在場衆人之中,除了翼東牢和那一羣護衛中的一兩個人之外,再也沒人能捕捉到楊玄囂和秦三的動作。就連神遊境界的南宮樓汜都看不真切,只能依靠靈力加持神識,再能在腦海中模模糊糊地判斷著戰局形式的變化。
衆人只覺得那場戰鬥激烈無比,卻不料身處其中的兩人皆都還有餘力說話交談。
“你只用刀背是什麼意思!”楊玄囂左拳揮出,狠狠砸在金刀噬魂的刀背,將刀上的力量卸去,左拳下沉,腰腹扭送朝上甩出一記勾拳。
秦三刀式已頹,本該撤步躲閃,可他卻偏偏不動如山,已小腹硬生生的吃下一記勾拳。也就在這一瞬之間,楊玄囂左臂上勾未收回,左肋空門大開。很顯然秦三等的就是這一下,猛然抽刀回斬,一刀斬在楊玄囂腰間,竟將他砍得橫飛了出去,重重砸在了地上。
當然,秦三這一刀用的依舊是刀背。
楊玄囂才一倒地又猛然站起,狠狠一抹嘴角溢出的鮮血,便再度揮拳急衝而上。眨眼便又殺到了秦三面前,厲聲道:“爲什麼用刀背?你給我把刀轉過來!” щщщ?тTk an?¢O
“師兄曾說過,同門如手足,一上清涼山我們便是一家人。秦三的刀鋒永遠不會朝向家人。”秦三淡淡說了一句,胸口又狠狠捱了一拳。但手中金刀也在幾乎相同的瞬間斬出一記橫撩,再度將楊玄囂抽得橫飛而出。
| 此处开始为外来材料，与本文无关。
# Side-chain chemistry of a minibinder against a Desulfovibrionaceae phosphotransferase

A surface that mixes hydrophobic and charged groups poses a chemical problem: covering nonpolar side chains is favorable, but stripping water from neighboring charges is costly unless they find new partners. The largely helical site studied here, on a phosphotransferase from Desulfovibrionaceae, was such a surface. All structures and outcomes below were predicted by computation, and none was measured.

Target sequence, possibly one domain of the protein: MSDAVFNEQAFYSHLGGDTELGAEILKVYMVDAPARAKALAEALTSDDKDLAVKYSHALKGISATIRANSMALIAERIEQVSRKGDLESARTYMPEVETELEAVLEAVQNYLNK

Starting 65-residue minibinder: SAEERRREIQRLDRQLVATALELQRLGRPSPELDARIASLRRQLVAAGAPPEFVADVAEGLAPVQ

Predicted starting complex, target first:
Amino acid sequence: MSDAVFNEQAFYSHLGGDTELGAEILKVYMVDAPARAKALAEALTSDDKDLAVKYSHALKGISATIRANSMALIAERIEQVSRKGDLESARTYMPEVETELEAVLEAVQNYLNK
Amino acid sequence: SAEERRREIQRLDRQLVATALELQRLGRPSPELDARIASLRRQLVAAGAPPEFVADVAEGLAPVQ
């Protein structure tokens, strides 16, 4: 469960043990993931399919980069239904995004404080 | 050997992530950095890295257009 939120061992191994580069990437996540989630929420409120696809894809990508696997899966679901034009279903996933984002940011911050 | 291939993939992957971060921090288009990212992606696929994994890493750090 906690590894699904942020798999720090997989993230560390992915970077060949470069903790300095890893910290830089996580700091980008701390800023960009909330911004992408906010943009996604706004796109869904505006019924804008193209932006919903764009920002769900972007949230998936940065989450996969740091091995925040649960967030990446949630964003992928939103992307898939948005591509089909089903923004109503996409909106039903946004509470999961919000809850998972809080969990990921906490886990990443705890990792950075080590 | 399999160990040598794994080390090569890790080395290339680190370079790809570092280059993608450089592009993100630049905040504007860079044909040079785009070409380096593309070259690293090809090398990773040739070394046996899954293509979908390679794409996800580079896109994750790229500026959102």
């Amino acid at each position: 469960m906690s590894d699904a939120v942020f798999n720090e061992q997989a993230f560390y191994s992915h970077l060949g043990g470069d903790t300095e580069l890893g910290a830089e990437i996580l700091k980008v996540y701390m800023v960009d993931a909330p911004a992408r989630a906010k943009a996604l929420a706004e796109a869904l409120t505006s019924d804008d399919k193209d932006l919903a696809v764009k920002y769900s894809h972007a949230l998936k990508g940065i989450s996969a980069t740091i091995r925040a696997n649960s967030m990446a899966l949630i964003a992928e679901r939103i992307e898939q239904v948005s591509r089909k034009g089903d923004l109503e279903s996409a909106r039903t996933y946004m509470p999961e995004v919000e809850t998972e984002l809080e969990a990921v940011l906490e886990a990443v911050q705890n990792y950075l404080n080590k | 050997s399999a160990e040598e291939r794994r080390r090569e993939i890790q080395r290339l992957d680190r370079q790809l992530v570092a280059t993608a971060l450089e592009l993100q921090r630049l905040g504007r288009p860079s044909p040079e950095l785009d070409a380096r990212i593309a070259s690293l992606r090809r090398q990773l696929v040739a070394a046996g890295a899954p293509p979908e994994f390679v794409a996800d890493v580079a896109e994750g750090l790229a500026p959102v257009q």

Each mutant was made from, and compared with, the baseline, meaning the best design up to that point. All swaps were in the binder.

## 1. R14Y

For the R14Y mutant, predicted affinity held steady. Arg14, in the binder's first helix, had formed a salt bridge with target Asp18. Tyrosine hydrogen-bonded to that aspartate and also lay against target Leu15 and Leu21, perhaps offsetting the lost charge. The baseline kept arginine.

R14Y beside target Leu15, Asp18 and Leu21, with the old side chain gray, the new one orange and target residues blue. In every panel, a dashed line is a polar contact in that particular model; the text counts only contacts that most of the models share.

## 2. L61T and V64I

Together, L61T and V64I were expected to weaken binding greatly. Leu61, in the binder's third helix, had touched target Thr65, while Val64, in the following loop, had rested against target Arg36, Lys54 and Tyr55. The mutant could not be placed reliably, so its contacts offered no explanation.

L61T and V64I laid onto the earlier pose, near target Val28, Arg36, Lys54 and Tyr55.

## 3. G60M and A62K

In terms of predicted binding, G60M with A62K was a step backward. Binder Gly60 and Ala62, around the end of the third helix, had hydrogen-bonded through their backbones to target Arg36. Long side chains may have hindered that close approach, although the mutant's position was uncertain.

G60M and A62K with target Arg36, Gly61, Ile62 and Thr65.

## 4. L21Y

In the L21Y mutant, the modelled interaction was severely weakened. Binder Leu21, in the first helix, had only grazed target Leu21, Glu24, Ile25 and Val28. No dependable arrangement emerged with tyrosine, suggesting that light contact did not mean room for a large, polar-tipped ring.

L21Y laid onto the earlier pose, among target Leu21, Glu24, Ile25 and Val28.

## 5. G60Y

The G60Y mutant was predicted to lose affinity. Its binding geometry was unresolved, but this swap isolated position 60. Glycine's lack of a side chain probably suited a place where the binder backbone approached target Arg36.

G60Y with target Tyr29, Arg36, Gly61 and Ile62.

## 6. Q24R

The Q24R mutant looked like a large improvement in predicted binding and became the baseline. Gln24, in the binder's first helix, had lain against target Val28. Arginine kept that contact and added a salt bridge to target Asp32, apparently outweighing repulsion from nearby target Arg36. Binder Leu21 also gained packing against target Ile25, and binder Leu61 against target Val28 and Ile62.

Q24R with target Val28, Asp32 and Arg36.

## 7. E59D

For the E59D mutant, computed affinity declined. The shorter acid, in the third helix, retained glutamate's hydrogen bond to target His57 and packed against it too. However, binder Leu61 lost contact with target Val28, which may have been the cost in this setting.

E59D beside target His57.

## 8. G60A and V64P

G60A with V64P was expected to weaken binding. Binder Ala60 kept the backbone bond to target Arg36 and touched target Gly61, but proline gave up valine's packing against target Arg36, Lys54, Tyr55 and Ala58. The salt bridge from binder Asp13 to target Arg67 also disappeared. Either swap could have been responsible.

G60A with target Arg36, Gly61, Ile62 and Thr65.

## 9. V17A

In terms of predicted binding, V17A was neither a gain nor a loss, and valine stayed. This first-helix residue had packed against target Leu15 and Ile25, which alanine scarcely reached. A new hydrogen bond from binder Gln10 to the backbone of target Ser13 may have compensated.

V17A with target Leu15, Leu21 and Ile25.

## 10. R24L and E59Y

楊玄囂緩緩站起,這一次他不再進攻,只扭頭將口中淤血啐到地上。隨後又再一次靜靜注視著秦三的雙眼,沉聲質問道:“既然是這樣,你爲什麼要把無雙害成那樣?又爲什麼要殺死若微!”
“師兄雖然這麼問了,但你的心裡其實一直都是相信我的吧?如若不然又怎會拳拳留力?”秦三極爲罕見地嘆息了一聲,神色黯然道:“儘管如此,這一次,我也勢必將會忤逆師兄的意思。因爲除非我死,再也沒有其他退讓的理由!”